## What the exercise asks
Return nothing but the lines from the one with "Design 2. Ile10Val, in" through the one with "Tyr7Ala with target" in the data below, word for word and without pictures.
+ + + + + + +
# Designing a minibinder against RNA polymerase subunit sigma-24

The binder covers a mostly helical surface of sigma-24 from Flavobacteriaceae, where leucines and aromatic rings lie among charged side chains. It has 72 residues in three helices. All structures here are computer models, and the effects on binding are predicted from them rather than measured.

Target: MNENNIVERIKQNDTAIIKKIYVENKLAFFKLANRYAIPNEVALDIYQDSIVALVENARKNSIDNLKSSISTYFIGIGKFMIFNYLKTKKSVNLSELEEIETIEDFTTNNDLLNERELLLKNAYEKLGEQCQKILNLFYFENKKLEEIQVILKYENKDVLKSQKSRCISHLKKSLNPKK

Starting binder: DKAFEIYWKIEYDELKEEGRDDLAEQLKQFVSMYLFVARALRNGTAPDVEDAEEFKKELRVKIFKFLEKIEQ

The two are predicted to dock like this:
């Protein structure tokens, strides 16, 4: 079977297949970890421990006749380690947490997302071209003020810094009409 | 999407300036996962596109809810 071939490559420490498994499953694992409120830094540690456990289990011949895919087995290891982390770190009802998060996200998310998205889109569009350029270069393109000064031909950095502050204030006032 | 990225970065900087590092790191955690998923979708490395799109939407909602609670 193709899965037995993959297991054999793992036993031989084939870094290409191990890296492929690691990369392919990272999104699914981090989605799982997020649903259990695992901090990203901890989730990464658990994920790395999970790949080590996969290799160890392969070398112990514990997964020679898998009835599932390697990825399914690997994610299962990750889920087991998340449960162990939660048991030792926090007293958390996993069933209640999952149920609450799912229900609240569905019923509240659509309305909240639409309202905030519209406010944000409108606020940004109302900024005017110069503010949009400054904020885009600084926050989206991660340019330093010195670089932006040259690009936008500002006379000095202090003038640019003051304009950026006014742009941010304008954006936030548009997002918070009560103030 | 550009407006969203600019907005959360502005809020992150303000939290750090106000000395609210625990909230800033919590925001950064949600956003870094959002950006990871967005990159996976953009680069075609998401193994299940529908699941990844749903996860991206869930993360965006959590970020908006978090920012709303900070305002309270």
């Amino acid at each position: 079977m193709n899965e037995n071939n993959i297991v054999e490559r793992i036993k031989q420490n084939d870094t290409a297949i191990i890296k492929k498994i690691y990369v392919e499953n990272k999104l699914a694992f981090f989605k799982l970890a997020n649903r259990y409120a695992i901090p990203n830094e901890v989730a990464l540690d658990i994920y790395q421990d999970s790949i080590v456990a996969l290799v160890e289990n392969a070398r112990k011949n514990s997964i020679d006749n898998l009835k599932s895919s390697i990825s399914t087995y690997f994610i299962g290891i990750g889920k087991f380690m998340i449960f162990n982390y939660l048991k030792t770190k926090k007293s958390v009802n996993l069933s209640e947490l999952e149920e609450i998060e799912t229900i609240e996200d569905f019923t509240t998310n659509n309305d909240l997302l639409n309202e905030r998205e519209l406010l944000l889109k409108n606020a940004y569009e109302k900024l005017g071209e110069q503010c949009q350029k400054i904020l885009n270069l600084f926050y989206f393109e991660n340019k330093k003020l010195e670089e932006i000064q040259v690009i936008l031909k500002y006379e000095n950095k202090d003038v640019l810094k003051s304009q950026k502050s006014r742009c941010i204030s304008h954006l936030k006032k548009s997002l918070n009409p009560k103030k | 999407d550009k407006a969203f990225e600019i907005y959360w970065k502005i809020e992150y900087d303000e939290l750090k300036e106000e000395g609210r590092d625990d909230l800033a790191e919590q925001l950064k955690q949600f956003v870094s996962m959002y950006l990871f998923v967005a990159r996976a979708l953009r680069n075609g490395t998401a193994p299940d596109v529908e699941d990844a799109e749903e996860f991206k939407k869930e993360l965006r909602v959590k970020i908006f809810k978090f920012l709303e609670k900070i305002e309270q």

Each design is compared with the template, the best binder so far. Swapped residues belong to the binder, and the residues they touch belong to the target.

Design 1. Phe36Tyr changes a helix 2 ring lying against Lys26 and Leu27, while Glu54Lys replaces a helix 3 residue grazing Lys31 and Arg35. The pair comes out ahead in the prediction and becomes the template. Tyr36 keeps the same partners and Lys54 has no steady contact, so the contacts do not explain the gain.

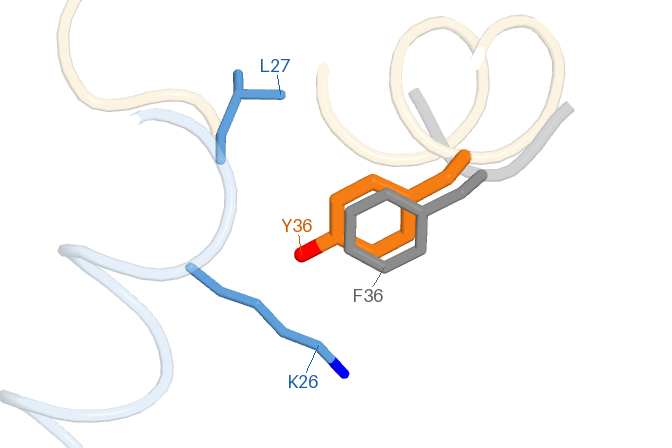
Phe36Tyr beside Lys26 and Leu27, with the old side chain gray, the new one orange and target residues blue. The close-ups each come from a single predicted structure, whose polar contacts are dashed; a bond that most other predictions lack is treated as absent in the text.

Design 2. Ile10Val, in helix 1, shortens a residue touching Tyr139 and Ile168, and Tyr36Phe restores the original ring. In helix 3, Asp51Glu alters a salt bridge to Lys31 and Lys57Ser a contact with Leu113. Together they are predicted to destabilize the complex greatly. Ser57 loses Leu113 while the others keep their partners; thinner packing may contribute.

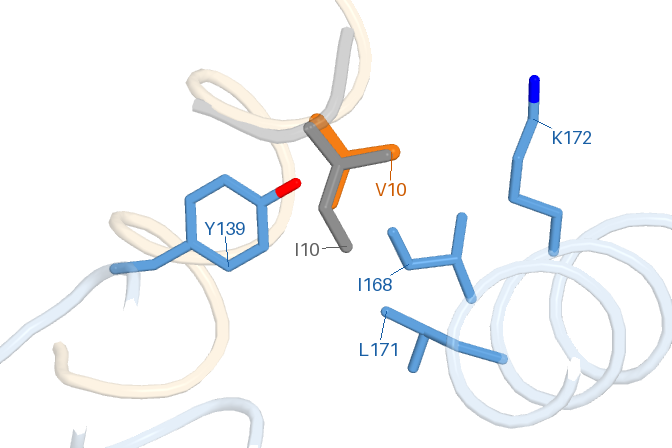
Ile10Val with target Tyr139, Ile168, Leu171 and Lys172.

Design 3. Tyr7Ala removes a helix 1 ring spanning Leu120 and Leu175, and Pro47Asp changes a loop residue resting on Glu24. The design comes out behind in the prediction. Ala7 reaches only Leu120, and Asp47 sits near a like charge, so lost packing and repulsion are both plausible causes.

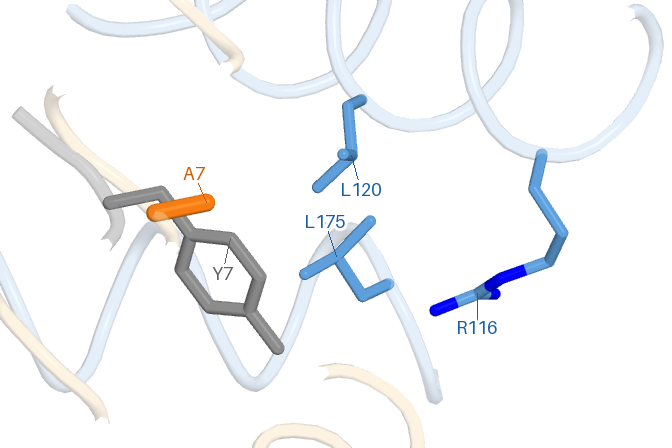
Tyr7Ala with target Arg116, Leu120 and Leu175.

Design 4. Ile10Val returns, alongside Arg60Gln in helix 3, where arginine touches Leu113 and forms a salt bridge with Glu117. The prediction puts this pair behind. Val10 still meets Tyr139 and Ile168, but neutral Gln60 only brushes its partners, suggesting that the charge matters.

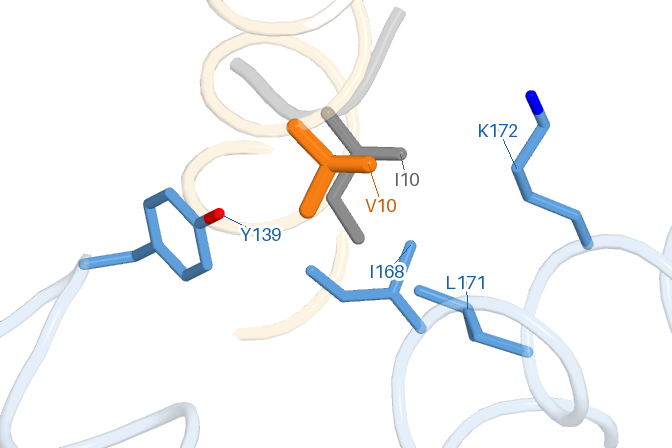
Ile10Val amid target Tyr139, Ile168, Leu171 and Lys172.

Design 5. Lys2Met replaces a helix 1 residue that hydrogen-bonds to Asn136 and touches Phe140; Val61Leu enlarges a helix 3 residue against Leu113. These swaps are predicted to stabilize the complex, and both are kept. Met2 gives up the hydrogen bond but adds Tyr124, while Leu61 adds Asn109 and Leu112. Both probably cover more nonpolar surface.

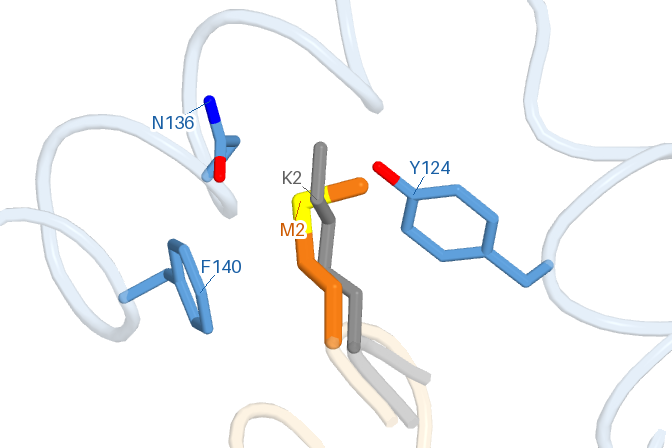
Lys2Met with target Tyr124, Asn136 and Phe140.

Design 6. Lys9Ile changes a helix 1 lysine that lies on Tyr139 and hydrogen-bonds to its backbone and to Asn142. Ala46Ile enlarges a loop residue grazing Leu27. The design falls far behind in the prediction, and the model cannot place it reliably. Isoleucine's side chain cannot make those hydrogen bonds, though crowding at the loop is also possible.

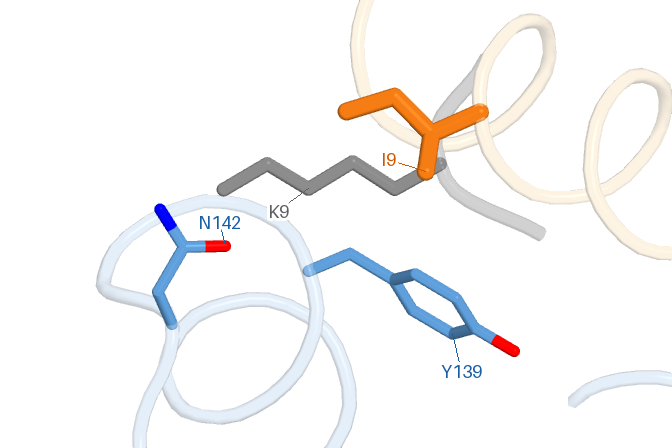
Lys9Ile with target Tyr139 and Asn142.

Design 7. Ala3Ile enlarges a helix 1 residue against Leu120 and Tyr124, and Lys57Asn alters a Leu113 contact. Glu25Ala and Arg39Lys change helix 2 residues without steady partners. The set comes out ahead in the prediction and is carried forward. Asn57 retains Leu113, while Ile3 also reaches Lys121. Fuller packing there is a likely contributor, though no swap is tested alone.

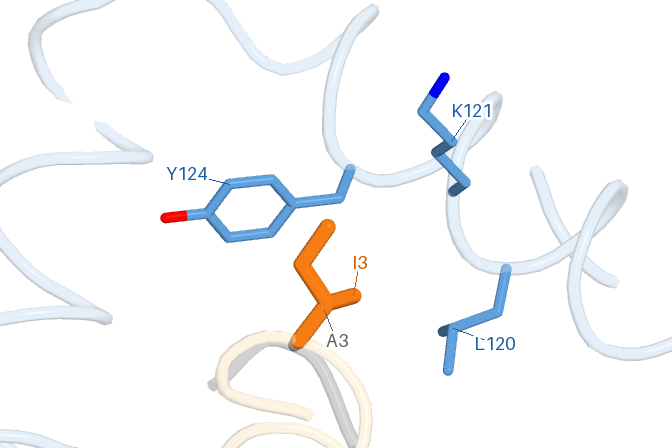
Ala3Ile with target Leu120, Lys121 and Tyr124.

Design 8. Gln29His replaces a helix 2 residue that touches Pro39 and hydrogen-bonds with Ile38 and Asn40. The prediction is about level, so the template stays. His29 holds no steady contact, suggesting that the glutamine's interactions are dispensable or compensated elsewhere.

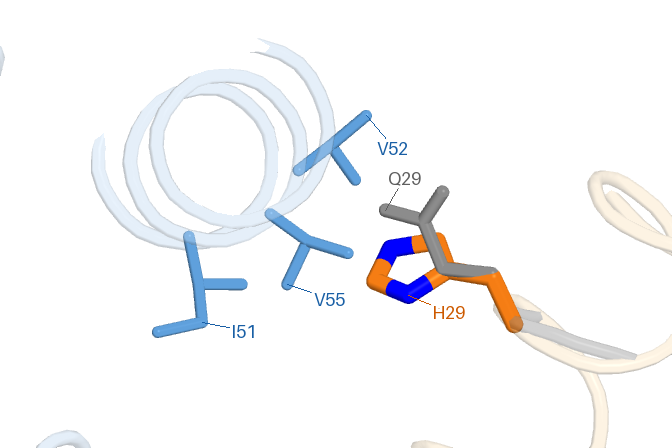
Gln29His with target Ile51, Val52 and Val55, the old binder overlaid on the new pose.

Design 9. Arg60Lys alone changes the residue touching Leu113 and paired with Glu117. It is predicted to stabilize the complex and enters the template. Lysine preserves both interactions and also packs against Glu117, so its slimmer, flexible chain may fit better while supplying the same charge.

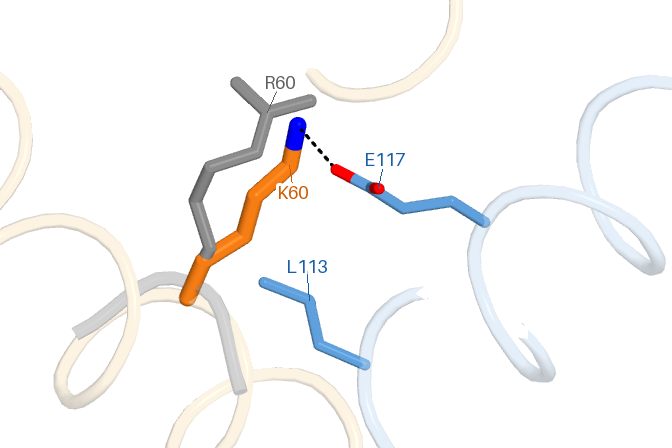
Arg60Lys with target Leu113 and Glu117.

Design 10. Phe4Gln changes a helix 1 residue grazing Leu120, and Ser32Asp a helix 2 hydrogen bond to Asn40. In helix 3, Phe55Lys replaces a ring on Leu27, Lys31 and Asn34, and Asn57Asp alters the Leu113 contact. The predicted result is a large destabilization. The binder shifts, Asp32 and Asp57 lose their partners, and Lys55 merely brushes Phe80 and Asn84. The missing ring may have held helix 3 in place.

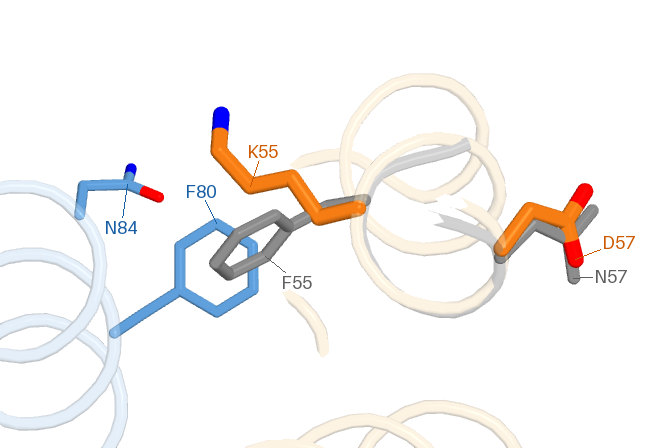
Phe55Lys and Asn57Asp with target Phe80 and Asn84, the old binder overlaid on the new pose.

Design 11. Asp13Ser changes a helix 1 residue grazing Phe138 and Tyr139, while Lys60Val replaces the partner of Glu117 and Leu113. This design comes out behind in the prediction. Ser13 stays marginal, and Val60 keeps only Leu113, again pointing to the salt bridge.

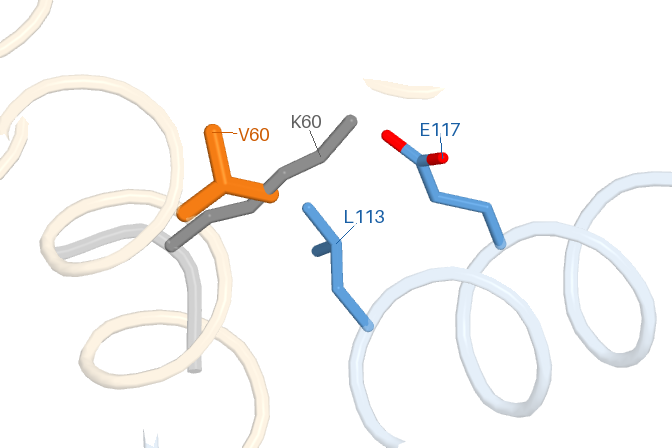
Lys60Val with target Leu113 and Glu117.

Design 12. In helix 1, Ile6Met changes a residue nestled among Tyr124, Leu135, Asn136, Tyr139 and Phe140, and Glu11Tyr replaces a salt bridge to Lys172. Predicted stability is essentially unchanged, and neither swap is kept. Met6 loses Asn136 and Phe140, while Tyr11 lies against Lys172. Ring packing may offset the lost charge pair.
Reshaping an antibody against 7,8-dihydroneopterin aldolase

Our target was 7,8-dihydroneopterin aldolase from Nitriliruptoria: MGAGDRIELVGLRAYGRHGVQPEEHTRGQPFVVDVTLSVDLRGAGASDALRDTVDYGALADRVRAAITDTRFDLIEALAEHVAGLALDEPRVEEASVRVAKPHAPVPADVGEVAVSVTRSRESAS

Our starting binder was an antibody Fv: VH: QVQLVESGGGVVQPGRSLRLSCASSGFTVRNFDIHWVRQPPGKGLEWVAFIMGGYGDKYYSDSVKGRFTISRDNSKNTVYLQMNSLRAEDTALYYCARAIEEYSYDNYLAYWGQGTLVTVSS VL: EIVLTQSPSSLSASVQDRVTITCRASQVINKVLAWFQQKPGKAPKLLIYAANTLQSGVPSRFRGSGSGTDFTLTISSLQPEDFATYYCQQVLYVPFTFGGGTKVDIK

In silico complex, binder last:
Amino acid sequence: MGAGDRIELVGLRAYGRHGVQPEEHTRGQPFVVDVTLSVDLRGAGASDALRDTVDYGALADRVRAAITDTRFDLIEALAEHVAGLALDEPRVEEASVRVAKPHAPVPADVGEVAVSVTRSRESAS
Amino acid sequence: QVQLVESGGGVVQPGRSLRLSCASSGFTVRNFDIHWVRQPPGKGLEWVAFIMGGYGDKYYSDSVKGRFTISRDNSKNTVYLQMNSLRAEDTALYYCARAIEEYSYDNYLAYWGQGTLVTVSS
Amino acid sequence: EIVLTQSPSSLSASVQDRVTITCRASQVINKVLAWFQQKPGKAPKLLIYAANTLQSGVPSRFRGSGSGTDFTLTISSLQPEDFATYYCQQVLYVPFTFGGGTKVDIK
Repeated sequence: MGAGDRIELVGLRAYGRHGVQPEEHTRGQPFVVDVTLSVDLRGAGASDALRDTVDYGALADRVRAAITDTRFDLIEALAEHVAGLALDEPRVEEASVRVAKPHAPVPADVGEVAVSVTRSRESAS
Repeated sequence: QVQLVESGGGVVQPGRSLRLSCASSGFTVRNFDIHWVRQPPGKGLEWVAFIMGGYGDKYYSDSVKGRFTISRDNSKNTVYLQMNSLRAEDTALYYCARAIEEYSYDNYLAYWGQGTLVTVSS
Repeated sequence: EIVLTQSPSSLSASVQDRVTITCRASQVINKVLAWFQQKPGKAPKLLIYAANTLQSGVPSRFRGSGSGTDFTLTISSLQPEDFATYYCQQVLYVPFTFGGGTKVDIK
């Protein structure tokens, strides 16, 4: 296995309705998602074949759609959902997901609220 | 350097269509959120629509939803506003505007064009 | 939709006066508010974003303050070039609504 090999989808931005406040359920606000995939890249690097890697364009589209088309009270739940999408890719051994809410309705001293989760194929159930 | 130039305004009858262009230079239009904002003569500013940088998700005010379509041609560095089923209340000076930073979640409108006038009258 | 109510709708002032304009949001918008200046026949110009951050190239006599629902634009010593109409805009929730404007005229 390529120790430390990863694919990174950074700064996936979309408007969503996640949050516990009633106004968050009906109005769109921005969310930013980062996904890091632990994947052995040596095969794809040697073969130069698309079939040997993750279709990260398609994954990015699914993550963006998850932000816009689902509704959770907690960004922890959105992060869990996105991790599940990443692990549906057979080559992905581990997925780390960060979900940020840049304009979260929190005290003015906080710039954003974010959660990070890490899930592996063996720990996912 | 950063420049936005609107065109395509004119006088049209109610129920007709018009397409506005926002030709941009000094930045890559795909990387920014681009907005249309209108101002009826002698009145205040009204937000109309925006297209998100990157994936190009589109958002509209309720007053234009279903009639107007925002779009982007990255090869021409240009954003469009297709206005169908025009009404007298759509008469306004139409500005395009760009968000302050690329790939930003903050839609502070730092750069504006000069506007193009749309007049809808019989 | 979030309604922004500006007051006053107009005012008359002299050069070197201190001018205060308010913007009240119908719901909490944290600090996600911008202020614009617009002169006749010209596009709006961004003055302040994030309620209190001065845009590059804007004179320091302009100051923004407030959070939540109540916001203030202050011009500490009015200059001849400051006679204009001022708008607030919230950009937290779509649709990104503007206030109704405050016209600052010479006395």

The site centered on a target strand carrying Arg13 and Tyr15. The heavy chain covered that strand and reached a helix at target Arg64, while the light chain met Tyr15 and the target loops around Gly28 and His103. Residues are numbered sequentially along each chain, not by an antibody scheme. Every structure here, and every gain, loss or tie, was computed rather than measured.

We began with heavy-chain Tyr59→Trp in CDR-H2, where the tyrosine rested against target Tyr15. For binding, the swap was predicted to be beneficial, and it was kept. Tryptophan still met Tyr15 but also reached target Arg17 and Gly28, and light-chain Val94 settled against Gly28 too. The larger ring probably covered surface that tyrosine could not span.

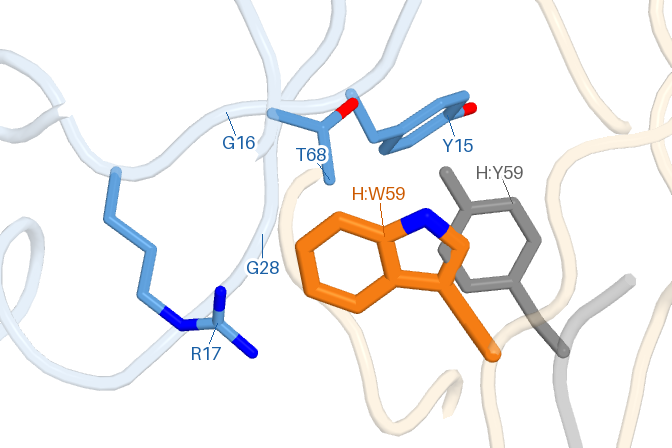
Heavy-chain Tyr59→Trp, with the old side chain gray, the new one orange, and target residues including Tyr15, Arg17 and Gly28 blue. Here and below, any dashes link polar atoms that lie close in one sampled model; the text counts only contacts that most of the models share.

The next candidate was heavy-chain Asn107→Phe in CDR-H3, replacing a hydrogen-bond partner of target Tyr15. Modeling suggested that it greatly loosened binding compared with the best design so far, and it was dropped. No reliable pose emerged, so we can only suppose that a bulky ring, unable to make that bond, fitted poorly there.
+ + + + + + +
## Finished task
Design 2. Ile10Val, in helix 1, shortens a residue touching Tyr139 and Ile168, and Tyr36Phe restores the original ring. In helix 3, Asp51Glu alters a salt bridge to Lys31 and Lys57Ser a contact with Leu113. Together they are predicted to destabilize the complex greatly. Ser57 loses Leu113 while the others keep their partners; thinner packing may contribute.

Ile10Val with target Tyr139, Ile168, Leu171 and Lys172.

Design 3. Tyr7Ala removes a helix 1 ring spanning Leu120 and Leu175, and Pro47Asp changes a loop residue resting on Glu24. The design comes out behind in the prediction. Ala7 reaches only Leu120, and Asp47 sits near a like charge, so lost packing and repulsion are both plausible causes.

Tyr7Ala with target Arg116, Leu120 and Leu175.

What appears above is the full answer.